→ Raw data:
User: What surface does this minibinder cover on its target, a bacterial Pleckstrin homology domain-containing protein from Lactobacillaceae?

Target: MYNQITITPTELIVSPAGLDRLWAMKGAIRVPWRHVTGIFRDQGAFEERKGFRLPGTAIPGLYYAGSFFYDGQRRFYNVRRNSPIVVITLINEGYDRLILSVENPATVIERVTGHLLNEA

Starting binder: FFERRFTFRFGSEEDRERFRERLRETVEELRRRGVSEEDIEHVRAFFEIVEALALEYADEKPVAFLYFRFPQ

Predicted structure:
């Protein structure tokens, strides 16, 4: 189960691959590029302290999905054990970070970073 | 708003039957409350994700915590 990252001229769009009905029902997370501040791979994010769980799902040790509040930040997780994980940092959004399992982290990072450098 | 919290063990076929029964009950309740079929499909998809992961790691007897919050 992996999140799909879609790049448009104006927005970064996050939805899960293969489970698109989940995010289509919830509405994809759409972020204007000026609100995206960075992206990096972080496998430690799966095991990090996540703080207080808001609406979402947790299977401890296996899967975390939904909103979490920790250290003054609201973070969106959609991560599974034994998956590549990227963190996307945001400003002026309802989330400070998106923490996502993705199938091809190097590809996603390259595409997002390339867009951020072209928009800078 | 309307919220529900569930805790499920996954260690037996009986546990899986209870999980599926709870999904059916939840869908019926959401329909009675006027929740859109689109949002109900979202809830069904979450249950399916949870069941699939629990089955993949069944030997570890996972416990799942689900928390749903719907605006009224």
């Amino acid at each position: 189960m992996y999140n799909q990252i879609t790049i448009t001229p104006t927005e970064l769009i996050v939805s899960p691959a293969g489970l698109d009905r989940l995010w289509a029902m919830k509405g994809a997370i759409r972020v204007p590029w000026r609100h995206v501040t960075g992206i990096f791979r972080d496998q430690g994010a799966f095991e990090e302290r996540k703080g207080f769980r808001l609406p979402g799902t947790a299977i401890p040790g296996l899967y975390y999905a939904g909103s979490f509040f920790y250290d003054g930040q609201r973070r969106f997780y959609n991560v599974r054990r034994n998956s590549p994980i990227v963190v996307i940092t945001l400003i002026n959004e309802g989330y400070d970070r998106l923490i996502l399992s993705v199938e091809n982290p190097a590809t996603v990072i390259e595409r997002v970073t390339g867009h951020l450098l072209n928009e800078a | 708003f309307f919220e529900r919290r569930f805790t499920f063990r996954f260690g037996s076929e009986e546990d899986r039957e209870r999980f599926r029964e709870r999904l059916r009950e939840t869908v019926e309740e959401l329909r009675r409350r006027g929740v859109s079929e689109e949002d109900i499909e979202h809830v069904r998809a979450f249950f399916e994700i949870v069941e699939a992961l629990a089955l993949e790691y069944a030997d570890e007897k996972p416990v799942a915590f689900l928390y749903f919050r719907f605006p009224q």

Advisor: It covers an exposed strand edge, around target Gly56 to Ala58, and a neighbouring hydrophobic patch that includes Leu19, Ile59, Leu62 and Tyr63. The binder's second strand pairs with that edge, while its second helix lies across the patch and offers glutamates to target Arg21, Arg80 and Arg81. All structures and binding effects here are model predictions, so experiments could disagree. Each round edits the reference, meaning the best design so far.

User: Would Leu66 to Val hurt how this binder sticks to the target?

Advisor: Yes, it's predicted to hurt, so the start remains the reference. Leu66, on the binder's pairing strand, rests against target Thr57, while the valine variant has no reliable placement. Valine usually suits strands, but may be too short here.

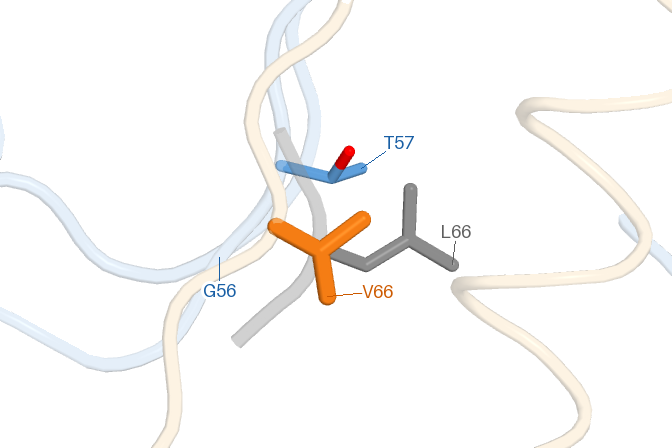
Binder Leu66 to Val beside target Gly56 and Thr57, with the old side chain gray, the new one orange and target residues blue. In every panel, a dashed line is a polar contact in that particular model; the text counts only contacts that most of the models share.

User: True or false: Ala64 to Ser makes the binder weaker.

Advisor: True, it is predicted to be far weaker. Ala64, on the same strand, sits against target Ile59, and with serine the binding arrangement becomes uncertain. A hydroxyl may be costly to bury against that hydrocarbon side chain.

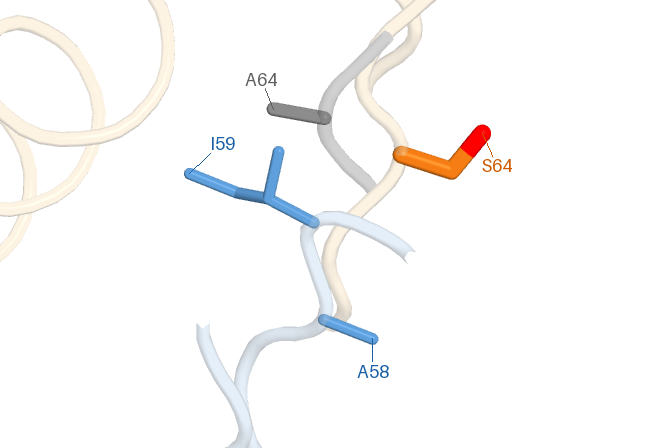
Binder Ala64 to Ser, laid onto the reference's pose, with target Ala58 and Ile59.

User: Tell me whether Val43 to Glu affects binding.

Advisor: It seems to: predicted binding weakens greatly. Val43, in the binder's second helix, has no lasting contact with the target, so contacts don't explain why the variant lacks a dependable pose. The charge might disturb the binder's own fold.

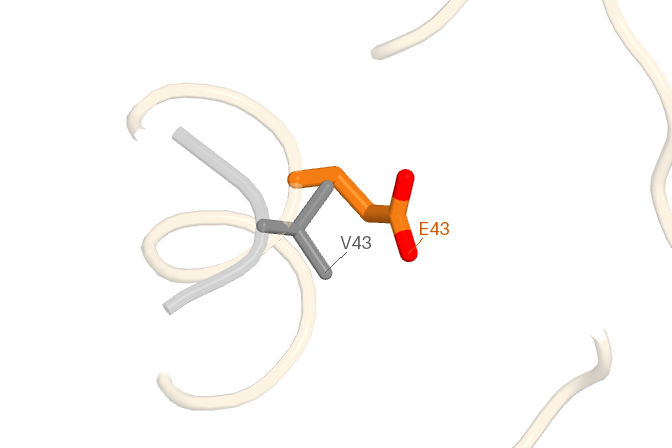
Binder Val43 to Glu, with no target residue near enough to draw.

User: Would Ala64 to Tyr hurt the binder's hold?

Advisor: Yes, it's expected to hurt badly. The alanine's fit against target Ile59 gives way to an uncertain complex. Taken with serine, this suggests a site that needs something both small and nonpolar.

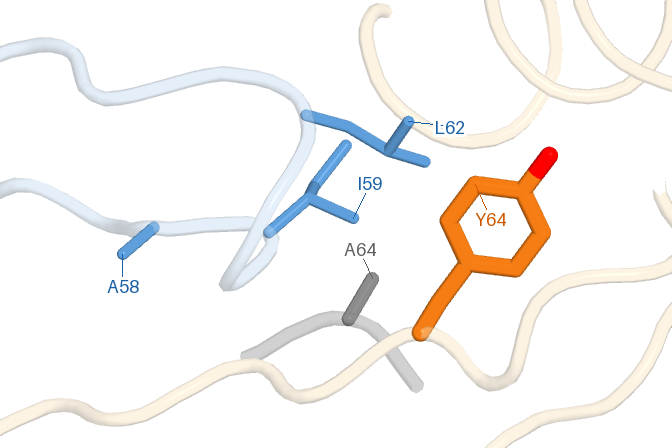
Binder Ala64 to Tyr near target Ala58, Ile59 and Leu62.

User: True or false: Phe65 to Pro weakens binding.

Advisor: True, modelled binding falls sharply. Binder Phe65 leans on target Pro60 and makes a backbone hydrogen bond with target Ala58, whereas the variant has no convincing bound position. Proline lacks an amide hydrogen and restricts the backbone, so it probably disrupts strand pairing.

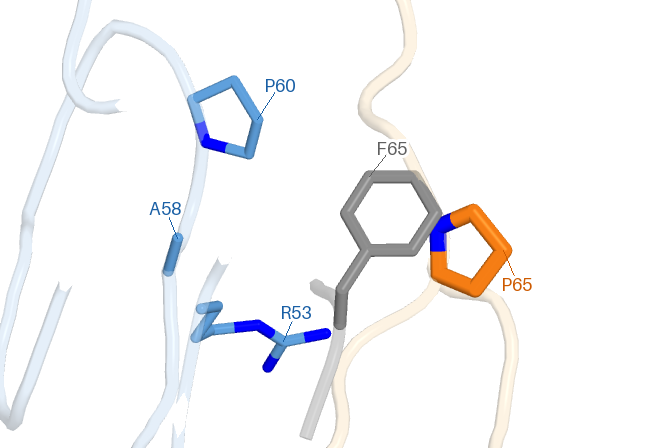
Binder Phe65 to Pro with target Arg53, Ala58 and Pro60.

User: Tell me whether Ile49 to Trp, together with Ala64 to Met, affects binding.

→ Work required: Scan the material above for "hurt". Copy every line where it appears.

→ Solution to this problem:
User: Would Leu66 to Val hurt how this binder sticks to the target?
Advisor: Yes, it's predicted to hurt, so the start remains the reference. Leu66, on the binder's pairing strand, rests against target Thr57, while the valine variant has no reliable placement. Valine usually suits strands, but may be too short here.
User: Would Ala64 to Tyr hurt the binder's hold?
Advisor: Yes, it's expected to hurt badly. The alanine's fit against target Ile59 gives way to an uncertain complex. Taken with serine, this suggests a site that needs something both small and nonpolar.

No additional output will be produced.